Task brief - The listing below holds pictures; exclude them. Return exactly the lines from the one with "Tutor: No, a decrease" through the one with "Tutor: No, a worse".

****************

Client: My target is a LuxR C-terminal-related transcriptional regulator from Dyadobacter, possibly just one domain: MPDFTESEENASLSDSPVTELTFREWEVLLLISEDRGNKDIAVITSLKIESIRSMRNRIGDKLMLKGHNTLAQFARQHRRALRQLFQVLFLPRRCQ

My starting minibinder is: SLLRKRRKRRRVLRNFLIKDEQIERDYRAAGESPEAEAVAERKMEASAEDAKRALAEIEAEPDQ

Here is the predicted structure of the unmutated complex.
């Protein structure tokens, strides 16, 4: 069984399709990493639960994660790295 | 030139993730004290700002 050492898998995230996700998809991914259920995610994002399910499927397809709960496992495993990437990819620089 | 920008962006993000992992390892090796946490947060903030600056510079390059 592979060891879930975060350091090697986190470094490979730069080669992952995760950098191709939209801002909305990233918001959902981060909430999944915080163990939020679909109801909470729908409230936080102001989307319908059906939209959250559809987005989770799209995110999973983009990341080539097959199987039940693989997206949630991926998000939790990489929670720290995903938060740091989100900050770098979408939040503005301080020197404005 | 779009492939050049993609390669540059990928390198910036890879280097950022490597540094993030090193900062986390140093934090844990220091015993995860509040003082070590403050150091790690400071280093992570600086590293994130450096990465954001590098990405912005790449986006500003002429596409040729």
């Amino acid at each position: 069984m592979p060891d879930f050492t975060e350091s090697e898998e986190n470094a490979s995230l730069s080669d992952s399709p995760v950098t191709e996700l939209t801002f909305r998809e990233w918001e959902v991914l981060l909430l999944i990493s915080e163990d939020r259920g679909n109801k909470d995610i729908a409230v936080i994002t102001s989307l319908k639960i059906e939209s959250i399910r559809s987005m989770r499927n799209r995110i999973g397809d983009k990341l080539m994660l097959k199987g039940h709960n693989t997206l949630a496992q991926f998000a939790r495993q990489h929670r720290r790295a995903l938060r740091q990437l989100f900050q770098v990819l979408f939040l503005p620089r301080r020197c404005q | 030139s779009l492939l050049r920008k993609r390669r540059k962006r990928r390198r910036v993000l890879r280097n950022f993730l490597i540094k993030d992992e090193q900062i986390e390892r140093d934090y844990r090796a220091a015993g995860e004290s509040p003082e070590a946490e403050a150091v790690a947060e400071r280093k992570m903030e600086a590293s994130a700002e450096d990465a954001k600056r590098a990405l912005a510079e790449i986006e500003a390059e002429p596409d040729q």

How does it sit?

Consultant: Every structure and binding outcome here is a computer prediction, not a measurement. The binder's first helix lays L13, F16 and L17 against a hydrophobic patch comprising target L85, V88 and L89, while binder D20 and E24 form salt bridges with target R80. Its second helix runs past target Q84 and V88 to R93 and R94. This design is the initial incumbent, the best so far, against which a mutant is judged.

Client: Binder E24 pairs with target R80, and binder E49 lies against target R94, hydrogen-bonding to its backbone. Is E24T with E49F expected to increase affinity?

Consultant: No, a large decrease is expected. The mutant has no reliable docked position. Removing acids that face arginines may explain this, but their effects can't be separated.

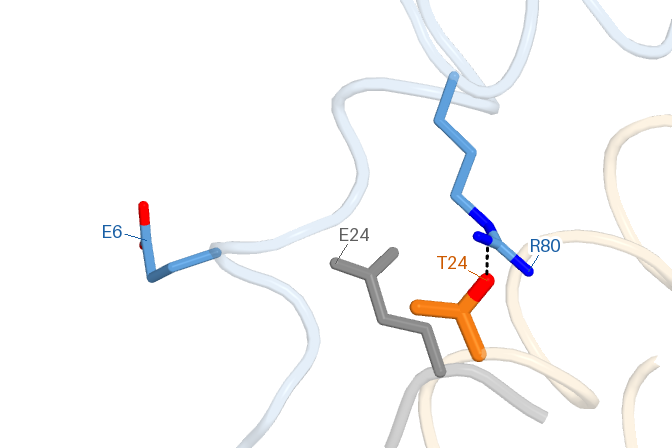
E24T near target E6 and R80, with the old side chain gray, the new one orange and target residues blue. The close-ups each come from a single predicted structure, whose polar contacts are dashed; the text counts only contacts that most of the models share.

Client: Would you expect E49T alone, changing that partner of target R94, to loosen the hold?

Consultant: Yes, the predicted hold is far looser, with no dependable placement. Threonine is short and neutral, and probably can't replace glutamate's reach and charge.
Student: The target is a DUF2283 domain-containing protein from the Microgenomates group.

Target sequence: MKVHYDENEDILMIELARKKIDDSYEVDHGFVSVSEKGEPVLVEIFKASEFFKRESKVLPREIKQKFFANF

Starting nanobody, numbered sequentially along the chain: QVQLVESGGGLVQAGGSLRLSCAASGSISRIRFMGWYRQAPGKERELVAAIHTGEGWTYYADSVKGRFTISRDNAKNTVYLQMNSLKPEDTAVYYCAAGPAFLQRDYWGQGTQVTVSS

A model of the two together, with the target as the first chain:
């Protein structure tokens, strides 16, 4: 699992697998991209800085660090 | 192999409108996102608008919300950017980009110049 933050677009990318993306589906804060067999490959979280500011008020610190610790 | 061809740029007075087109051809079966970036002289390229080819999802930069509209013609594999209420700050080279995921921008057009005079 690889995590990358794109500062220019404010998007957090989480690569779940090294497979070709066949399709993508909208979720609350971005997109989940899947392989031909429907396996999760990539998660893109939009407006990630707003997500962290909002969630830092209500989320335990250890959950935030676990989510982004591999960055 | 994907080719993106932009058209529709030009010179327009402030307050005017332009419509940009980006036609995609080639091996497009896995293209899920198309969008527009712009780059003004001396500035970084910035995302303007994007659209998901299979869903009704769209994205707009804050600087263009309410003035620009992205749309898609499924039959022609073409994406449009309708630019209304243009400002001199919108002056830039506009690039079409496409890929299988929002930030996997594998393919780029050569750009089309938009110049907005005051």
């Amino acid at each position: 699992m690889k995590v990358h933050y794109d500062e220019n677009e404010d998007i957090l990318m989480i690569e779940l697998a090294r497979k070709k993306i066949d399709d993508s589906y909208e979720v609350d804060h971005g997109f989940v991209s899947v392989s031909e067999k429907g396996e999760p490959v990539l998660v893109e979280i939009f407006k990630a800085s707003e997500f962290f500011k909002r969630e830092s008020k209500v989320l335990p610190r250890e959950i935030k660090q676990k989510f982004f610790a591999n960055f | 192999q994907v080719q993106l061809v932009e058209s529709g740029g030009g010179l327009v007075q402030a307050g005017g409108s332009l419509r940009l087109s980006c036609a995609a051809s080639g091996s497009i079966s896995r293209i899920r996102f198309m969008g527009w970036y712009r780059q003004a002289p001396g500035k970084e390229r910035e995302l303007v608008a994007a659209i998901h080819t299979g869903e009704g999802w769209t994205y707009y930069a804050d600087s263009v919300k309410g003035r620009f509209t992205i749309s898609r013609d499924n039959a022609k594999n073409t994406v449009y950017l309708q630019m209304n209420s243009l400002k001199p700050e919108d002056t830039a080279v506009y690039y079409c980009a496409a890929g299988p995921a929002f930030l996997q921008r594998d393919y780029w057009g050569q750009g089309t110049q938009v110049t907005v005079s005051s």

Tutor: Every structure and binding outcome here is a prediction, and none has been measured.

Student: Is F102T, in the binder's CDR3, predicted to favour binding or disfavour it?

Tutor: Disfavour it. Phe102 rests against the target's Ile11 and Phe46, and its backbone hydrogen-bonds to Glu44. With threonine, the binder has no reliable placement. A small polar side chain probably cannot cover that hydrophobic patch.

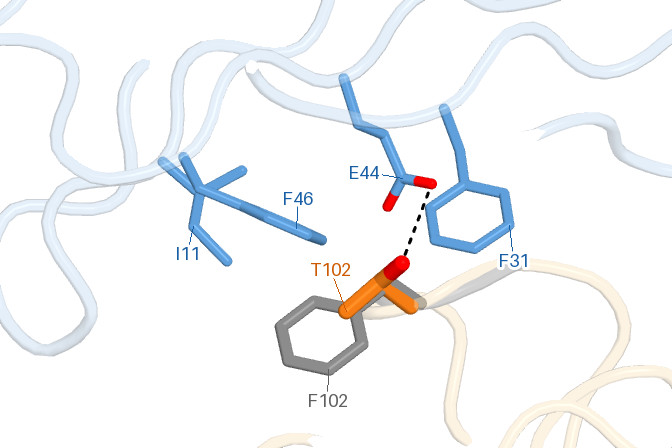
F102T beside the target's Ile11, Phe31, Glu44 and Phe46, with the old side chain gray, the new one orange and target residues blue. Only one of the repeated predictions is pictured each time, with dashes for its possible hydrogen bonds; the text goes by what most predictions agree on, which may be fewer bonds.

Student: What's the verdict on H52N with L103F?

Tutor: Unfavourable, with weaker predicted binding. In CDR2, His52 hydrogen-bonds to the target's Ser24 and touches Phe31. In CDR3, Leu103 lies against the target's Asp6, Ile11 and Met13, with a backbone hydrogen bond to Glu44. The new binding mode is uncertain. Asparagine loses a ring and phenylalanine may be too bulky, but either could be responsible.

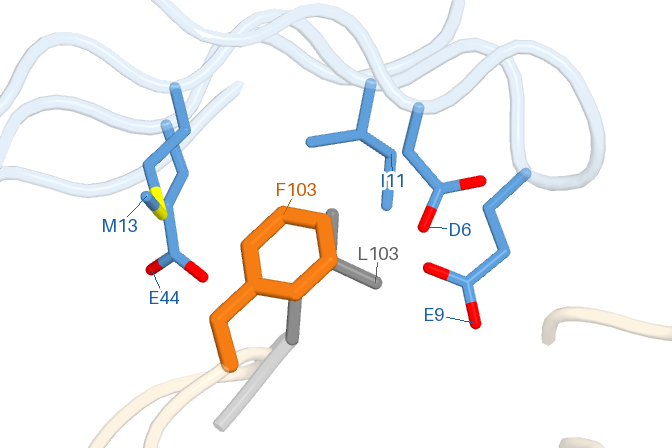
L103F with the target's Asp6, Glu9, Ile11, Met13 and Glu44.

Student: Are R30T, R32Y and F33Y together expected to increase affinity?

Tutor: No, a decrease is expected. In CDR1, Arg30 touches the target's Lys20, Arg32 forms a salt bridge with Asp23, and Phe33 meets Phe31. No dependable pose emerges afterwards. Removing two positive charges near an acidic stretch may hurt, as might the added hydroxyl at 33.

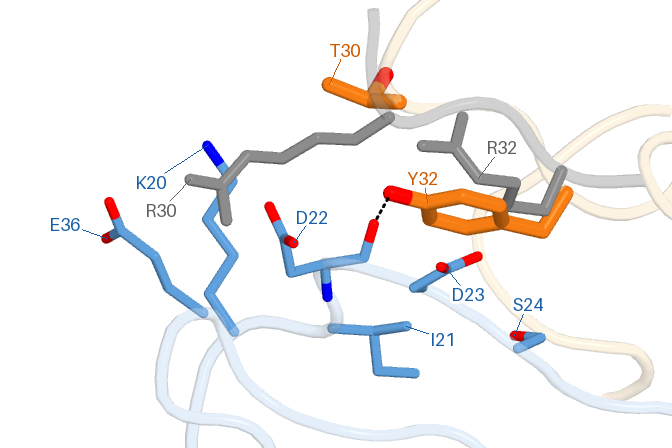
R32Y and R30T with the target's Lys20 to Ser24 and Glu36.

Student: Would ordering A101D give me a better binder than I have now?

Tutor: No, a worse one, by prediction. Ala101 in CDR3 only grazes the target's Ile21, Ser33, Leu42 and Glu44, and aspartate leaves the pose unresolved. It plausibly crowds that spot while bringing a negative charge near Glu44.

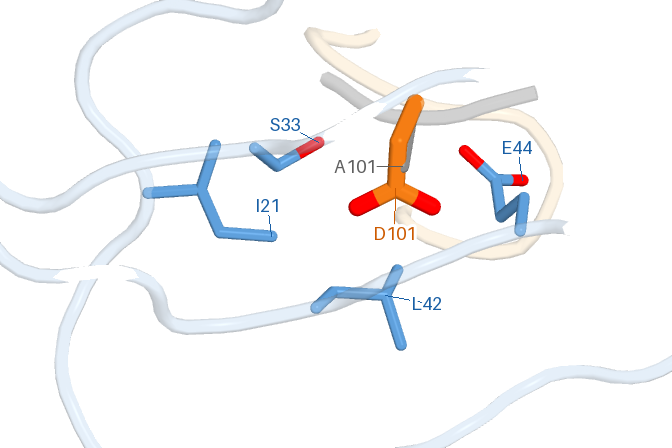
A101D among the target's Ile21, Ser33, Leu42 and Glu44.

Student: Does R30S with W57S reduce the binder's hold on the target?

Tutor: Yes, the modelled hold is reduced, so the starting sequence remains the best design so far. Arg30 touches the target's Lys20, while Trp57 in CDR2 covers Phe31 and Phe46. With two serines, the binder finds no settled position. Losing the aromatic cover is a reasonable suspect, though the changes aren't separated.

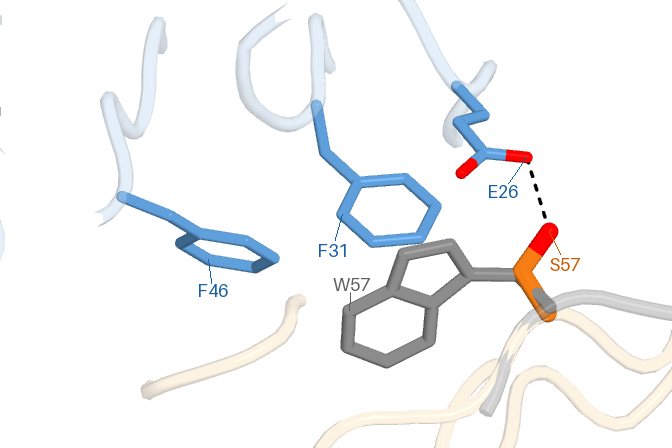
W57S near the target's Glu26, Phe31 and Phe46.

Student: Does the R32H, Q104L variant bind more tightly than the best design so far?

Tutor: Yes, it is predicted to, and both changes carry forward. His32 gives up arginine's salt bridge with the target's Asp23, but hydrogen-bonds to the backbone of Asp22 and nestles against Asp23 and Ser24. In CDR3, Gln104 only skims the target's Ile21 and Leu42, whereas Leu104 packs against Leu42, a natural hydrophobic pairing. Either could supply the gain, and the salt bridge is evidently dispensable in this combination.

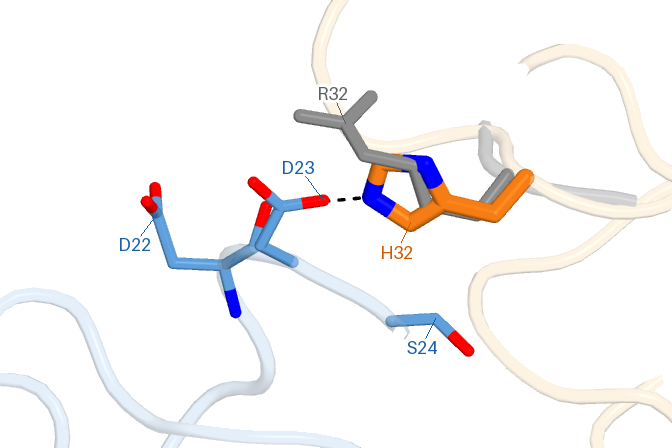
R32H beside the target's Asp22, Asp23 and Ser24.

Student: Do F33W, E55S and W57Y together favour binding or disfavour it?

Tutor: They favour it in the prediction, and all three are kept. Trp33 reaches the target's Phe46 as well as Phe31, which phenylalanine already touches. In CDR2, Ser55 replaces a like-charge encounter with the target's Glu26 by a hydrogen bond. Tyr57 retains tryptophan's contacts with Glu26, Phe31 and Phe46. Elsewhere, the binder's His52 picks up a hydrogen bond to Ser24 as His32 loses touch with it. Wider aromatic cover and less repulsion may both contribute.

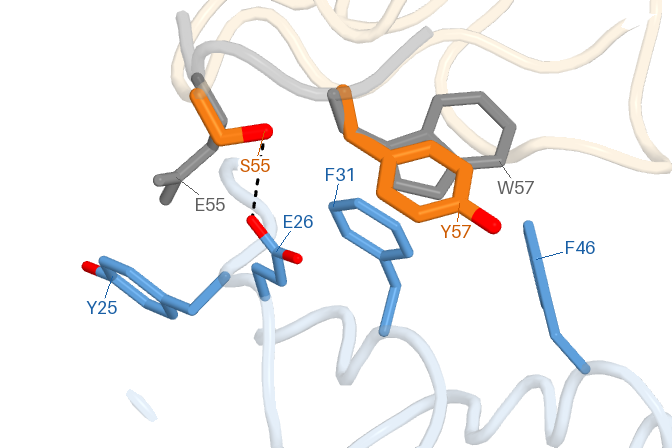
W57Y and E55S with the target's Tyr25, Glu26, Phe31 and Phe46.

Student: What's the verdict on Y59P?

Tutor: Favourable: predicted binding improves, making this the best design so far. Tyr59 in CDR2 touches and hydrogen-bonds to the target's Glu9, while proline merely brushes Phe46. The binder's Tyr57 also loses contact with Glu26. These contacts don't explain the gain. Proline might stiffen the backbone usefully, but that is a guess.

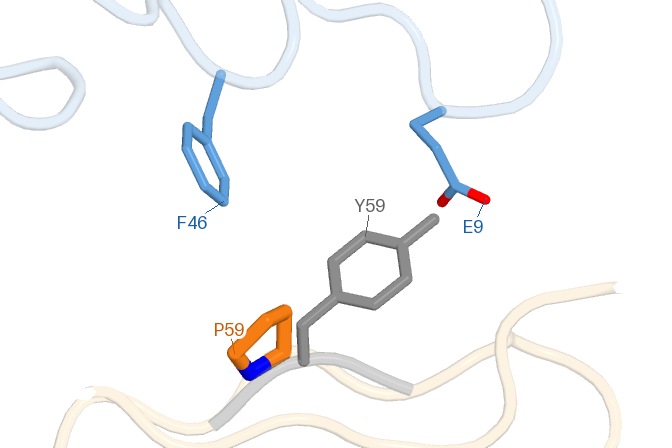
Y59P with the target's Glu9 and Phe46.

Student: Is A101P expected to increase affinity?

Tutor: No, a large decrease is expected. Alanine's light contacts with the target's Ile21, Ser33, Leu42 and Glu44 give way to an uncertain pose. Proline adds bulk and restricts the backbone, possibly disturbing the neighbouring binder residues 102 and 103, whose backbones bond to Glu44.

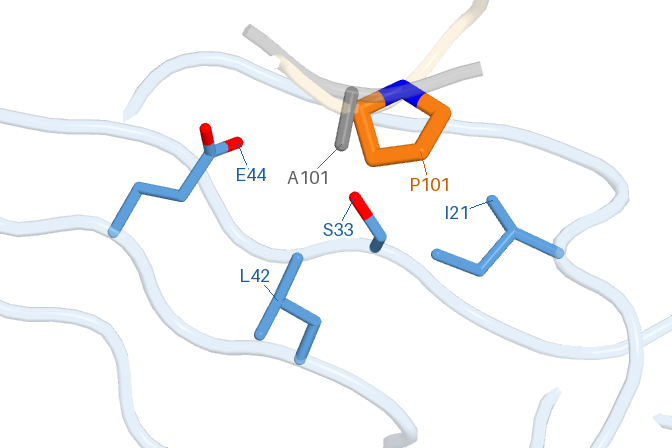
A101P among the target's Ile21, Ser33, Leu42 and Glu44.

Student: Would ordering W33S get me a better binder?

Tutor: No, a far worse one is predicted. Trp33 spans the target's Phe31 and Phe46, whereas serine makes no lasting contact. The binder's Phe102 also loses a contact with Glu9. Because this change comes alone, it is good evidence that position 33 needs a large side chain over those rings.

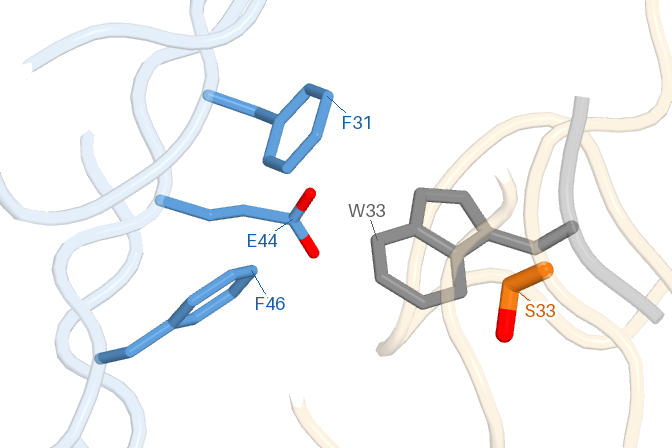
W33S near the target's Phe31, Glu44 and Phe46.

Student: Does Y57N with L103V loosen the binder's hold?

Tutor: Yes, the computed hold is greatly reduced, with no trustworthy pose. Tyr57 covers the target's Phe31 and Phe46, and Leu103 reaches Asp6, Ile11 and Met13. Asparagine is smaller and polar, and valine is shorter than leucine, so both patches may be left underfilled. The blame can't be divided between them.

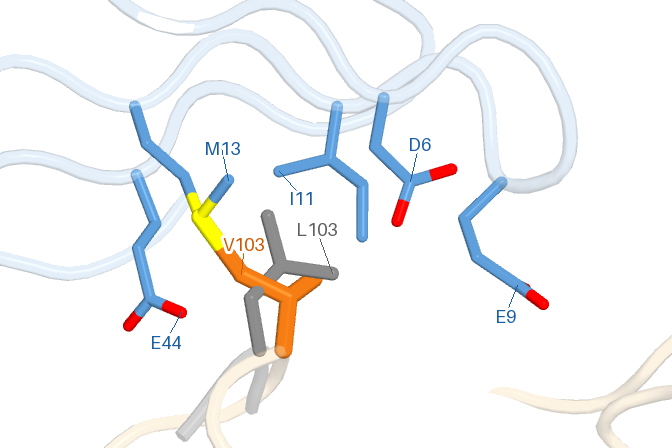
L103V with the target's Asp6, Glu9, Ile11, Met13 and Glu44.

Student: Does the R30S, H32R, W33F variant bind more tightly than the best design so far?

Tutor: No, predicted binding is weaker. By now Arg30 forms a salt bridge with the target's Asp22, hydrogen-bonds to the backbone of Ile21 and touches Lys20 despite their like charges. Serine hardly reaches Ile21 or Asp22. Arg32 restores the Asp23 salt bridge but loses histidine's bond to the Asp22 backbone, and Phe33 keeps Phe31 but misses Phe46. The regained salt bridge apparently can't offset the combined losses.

****************

Solution to the exercise -
Tutor: No, a decrease is expected. In CDR1, Arg30 touches the target's Lys20, Arg32 forms a salt bridge with Asp23, and Phe33 meets Phe31. No dependable pose emerges afterwards. Removing two positive charges near an acidic stretch may hurt, as might the added hydroxyl at 33.

R32Y and R30T with the target's Lys20 to Ser24 and Glu36.

Student: Would ordering A101D give me a better binder than I have now?

Tutor: No, a worse one, by prediction. Ala101 in CDR3 only grazes the target's Ile21, Ser33, Leu42 and Glu44, and aspartate leaves the pose unresolved. It plausibly crowds that spot while bringing a negative charge near Glu44.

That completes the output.